Ik vat het nog steeds niet, het 2e gedeelte dan (het bewijs).
Met vriendelijke groeten PeterPeter
24-11-2003
dK/[K(M-K)] = q dt
Deze vergelijking geeft het verband aan tussen oneindig kleine wijzigingen in K (dK) en oneindig kleine wijzigingen in t (dt).

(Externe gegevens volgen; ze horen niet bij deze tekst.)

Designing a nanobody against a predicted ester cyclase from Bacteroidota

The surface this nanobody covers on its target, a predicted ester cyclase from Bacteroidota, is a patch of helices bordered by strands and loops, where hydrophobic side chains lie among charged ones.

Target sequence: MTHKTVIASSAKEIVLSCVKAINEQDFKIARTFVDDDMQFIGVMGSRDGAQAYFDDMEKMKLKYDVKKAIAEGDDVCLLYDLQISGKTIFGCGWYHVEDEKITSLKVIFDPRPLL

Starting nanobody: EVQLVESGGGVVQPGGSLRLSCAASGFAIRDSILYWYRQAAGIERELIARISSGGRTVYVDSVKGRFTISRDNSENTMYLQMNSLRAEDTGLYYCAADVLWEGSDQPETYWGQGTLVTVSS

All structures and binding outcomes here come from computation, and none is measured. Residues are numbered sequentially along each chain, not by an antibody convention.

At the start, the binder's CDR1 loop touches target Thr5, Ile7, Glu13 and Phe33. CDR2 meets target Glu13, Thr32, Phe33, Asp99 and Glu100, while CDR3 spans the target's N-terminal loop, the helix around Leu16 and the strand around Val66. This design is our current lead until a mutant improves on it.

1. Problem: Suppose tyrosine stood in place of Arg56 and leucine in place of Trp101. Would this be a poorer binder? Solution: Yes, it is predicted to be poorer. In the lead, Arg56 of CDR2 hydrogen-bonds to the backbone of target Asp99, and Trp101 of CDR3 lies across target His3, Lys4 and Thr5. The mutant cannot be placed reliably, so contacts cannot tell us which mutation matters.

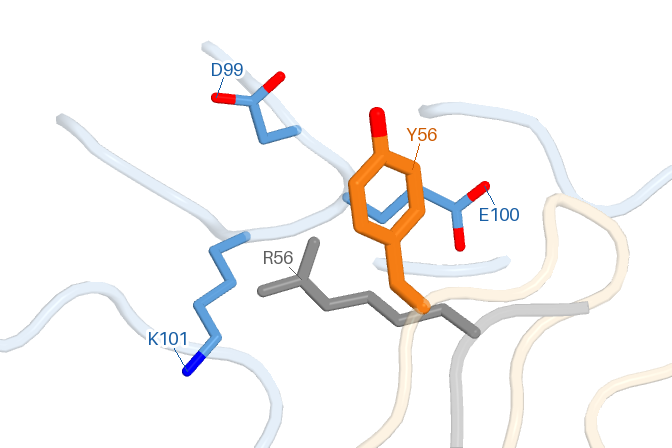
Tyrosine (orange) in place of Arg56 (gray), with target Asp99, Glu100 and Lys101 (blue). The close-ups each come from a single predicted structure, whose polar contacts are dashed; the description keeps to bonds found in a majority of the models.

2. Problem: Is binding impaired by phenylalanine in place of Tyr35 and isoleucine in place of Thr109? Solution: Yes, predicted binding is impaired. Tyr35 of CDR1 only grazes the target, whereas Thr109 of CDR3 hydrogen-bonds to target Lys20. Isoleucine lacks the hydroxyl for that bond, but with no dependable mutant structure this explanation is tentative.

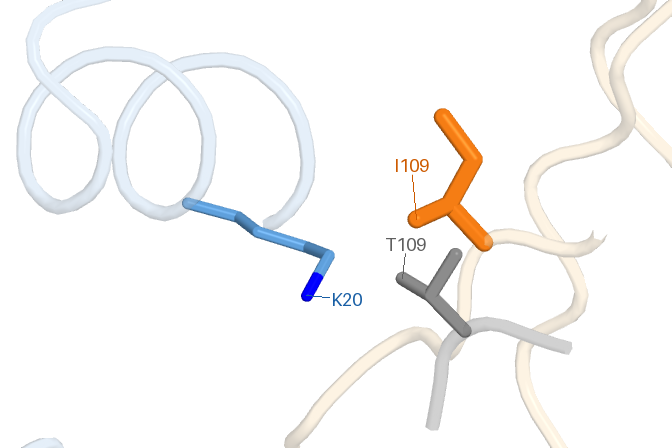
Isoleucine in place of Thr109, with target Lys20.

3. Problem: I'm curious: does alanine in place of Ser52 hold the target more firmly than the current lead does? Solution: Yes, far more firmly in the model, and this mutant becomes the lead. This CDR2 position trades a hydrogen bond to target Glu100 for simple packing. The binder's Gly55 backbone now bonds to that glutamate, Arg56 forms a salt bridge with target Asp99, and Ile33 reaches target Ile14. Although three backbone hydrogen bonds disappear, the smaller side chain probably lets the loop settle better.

Voor wijzigingen van een EINDIGE grootte (t gaat van 0 naar t, K gaat van K0 naar K) moet je dat verband integreren, het linkerlid naar K, het rechterlid naar t
Primitieve van het linkerlid: splitsen in partieelbreuken
1/[K(M-K)] = (1/M)/K - (1/M)/(K-M), zodat
òdK/[K(M-K)]
= (1/M)ln(K) - (1/M)ln(K-M)
= (1/M)ln(K/(K-M))
Met ondergrens K0 en bovengrens K wordt dat
(1/M)ln(K/(K-M)) - (1/M)ln(K0/(K0-M))
Primitieve van het rechterlid: qt
Met ondergrens 0 en bovengrens t wordt dat
qt - q.0 = qt
Het gezochte verband tussen K en t is dus
(1/M)ln(K/(K-M)) - (1/M)ln(K0/(K0-M)) = qt
Om dit in de vorm K(t) te krijgen moet je K hieruit oplossen, maar dat laat ik aan jou over.